[Extracted records]
•••••

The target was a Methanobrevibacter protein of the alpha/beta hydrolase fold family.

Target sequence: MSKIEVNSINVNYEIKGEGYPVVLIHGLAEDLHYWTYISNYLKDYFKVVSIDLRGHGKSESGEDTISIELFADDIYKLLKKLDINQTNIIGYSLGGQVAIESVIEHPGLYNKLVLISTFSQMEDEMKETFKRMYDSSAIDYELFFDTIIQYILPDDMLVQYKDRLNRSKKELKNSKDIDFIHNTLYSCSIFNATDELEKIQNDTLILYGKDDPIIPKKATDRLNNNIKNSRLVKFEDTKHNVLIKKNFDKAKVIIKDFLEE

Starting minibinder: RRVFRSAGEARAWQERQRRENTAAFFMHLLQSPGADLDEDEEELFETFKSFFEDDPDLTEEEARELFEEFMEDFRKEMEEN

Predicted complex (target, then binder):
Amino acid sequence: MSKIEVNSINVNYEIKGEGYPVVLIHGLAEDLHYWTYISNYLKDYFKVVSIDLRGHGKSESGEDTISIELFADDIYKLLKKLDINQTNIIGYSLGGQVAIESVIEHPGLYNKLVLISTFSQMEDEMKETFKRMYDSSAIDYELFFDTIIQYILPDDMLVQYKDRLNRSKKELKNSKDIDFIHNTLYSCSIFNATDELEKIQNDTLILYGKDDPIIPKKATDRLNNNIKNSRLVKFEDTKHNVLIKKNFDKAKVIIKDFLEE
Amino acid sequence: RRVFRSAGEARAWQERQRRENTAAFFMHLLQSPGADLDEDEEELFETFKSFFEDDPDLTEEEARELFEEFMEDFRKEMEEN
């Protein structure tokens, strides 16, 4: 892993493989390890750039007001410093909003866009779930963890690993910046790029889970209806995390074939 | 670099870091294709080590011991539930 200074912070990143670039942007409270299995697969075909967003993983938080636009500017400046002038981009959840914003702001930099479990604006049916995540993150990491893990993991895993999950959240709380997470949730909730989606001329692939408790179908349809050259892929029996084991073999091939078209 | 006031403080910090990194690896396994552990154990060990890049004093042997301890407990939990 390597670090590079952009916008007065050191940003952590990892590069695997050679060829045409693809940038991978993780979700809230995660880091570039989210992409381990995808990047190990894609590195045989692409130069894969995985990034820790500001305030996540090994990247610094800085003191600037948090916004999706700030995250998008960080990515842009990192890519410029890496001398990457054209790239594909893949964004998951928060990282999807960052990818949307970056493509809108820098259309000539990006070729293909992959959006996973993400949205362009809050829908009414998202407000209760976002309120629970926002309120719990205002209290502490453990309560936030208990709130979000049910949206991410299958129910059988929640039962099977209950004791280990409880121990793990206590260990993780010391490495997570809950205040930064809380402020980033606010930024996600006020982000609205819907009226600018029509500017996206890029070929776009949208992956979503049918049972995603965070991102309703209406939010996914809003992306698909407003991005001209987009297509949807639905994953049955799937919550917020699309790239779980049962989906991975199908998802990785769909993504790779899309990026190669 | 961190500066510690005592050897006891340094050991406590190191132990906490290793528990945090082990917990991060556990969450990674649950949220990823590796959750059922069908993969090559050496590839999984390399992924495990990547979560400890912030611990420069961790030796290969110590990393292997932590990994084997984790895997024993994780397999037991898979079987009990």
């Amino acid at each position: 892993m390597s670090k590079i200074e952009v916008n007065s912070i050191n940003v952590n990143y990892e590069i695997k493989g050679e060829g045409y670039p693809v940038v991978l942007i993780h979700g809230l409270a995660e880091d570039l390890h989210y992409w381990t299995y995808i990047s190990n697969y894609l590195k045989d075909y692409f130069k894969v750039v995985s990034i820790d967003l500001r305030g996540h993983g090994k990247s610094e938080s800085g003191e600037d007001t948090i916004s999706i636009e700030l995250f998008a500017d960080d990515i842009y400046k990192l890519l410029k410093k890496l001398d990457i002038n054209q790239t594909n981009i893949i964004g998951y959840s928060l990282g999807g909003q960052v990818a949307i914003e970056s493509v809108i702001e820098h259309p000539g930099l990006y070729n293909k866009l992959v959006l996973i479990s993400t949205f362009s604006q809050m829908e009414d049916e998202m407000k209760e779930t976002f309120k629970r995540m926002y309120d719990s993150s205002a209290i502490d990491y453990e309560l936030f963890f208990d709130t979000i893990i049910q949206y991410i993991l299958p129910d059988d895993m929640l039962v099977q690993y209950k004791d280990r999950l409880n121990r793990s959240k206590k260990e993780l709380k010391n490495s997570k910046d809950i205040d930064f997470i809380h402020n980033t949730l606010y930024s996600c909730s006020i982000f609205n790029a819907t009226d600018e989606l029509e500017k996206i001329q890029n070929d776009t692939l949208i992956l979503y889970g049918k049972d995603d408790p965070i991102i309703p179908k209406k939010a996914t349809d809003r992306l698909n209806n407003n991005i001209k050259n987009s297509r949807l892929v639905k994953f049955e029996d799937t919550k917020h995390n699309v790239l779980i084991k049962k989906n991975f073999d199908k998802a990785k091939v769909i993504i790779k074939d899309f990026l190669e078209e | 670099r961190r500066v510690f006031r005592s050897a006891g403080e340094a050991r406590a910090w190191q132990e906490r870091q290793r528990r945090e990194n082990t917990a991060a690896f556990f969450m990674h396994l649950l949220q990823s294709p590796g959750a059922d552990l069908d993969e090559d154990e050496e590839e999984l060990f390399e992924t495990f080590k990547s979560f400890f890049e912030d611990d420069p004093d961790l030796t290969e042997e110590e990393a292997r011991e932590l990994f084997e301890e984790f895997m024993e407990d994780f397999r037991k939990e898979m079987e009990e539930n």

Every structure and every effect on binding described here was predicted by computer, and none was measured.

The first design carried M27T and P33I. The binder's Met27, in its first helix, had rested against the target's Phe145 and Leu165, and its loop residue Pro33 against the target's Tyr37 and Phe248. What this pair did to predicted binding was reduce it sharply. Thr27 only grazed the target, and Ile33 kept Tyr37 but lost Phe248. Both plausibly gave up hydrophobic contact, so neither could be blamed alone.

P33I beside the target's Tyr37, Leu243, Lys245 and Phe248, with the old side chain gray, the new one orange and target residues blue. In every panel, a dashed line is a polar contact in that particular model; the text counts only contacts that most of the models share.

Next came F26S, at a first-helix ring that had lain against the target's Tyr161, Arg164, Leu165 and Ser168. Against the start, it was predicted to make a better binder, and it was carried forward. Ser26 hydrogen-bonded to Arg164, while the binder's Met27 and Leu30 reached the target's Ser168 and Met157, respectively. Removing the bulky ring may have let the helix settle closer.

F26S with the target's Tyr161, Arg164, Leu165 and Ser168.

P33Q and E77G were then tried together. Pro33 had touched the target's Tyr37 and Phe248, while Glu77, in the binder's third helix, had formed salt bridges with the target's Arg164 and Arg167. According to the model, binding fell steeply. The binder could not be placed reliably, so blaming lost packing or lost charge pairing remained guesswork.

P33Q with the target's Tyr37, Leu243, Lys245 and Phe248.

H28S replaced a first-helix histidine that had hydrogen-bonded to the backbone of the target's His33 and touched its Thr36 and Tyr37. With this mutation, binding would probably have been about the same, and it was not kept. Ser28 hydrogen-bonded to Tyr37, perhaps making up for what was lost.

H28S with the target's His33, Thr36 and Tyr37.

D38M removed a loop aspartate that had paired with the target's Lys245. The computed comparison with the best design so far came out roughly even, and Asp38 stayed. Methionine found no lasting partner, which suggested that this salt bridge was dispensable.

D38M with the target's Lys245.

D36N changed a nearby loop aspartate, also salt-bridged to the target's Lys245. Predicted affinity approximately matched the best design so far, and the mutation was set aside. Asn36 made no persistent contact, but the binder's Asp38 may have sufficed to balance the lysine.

•••••

YOUR OBJECTIVE =
Each line in the data that holds the string "RRVFRSAGEARAWQERQRRENTAAFFMHLLQSPGADLDEDEEELFETFKSFFEDDPDLTEEEARELFEEFMEDFRKEMEEN" should be found and copied.

SOLUTION TO THIS TASK =
Starting minibinder: RRVFRSAGEARAWQERQRRENTAAFFMHLLQSPGADLDEDEEELFETFKSFFEDDPDLTEEEARELFEEFMEDFRKEMEEN
Amino acid sequence: RRVFRSAGEARAWQERQRRENTAAFFMHLLQSPGADLDEDEEELFETFKSFFEDDPDLTEEEARELFEEFMEDFRKEMEEN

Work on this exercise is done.